Collected data entries
----------------

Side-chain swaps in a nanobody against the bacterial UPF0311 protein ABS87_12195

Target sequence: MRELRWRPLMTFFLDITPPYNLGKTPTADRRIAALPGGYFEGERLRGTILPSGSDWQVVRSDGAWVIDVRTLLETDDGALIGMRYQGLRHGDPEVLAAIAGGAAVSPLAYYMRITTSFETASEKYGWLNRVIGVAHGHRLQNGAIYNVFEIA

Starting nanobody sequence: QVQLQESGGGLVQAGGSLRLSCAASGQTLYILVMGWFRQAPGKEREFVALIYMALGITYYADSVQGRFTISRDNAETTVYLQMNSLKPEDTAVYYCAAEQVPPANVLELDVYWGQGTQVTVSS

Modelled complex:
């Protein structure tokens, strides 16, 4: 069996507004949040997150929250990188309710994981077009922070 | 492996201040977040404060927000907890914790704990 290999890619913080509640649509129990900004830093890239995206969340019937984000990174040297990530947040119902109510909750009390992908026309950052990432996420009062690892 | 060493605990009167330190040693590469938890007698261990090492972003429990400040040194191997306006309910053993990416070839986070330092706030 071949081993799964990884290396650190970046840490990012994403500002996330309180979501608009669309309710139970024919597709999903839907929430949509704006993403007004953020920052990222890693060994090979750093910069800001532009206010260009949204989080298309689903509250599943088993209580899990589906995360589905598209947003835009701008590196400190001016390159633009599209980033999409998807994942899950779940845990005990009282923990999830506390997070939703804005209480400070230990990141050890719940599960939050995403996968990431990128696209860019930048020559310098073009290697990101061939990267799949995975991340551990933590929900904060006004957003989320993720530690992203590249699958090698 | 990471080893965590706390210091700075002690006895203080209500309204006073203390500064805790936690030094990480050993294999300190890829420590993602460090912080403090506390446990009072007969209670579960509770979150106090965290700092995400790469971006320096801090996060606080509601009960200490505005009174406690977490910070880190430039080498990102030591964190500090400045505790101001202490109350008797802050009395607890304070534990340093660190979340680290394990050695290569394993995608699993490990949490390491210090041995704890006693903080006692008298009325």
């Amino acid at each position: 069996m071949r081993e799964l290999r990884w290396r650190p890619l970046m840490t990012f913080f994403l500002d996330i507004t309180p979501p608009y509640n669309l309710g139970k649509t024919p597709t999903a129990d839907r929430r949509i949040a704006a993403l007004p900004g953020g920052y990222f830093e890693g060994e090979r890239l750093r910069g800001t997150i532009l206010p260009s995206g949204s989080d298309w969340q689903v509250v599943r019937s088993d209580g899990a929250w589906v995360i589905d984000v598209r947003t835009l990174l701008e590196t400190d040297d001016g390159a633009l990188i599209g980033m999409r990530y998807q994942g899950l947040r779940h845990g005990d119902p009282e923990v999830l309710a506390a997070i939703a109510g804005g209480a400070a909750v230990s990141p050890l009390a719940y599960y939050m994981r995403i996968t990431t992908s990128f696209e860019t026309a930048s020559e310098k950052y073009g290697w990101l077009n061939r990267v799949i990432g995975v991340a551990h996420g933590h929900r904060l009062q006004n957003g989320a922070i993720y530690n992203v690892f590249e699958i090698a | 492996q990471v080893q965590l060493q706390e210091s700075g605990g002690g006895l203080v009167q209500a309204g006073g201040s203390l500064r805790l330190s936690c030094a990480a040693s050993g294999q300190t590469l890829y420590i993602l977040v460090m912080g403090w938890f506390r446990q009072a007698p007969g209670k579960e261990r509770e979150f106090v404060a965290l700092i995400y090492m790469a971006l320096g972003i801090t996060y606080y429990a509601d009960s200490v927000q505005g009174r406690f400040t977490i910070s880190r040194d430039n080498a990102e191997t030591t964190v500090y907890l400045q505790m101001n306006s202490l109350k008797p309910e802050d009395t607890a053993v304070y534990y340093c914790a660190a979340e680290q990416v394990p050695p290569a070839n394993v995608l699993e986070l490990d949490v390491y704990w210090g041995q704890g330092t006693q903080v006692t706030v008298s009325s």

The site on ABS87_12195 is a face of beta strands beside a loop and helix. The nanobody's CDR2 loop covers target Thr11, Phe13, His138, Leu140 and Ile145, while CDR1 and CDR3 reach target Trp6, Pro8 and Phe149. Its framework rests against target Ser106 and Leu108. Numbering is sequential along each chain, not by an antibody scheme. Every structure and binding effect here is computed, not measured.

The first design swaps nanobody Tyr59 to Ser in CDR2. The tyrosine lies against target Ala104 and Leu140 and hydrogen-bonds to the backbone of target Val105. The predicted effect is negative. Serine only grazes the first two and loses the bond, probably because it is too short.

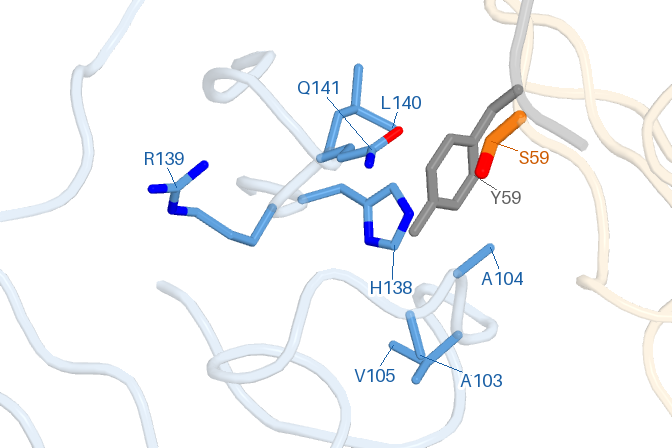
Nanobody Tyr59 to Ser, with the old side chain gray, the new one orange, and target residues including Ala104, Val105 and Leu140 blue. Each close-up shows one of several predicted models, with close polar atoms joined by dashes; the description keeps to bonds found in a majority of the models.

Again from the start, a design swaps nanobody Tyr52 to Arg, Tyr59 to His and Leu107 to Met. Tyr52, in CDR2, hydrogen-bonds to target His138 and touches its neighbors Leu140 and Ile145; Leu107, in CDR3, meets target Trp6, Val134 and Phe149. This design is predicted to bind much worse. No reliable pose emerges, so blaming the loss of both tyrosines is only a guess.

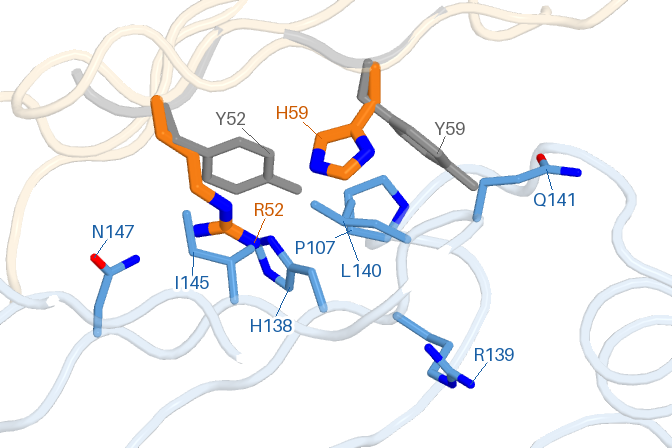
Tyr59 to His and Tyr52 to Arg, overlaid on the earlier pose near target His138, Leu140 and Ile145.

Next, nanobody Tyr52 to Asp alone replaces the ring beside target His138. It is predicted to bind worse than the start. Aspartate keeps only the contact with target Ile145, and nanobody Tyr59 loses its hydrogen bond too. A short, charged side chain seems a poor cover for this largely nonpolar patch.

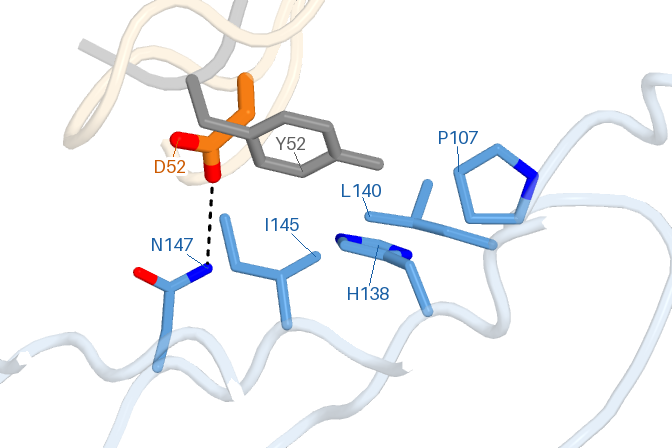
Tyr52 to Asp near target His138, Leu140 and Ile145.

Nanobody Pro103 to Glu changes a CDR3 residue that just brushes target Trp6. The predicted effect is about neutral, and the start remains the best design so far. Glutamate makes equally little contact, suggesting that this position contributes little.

----------------

What is required:
Starting with the line containing "Again from the" and ending with the last line of the records above, write out each line exactly; no pictures.

Solution to this task:
Again from the start, a design swaps nanobody Tyr52 to Arg, Tyr59 to His and Leu107 to Met. Tyr52, in CDR2, hydrogen-bonds to target His138 and touches its neighbors Leu140 and Ile145; Leu107, in CDR3, meets target Trp6, Val134 and Phe149. This design is predicted to bind much worse. No reliable pose emerges, so blaming the loss of both tyrosines is only a guess.

Tyr59 to His and Tyr52 to Arg, overlaid on the earlier pose near target His138, Leu140 and Ile145.

Next, nanobody Tyr52 to Asp alone replaces the ring beside target His138. It is predicted to bind worse than the start. Aspartate keeps only the contact with target Ile145, and nanobody Tyr59 loses its hydrogen bond too. A short, charged side chain seems a poor cover for this largely nonpolar patch.

Tyr52 to Asp near target His138, Leu140 and Ile145.

Nanobody Pro103 to Glu changes a CDR3 residue that just brushes target Trp6. The predicted effect is about neutral, and the start remains the best design so far. Glutamate makes equally little contact, suggesting that this position contributes little.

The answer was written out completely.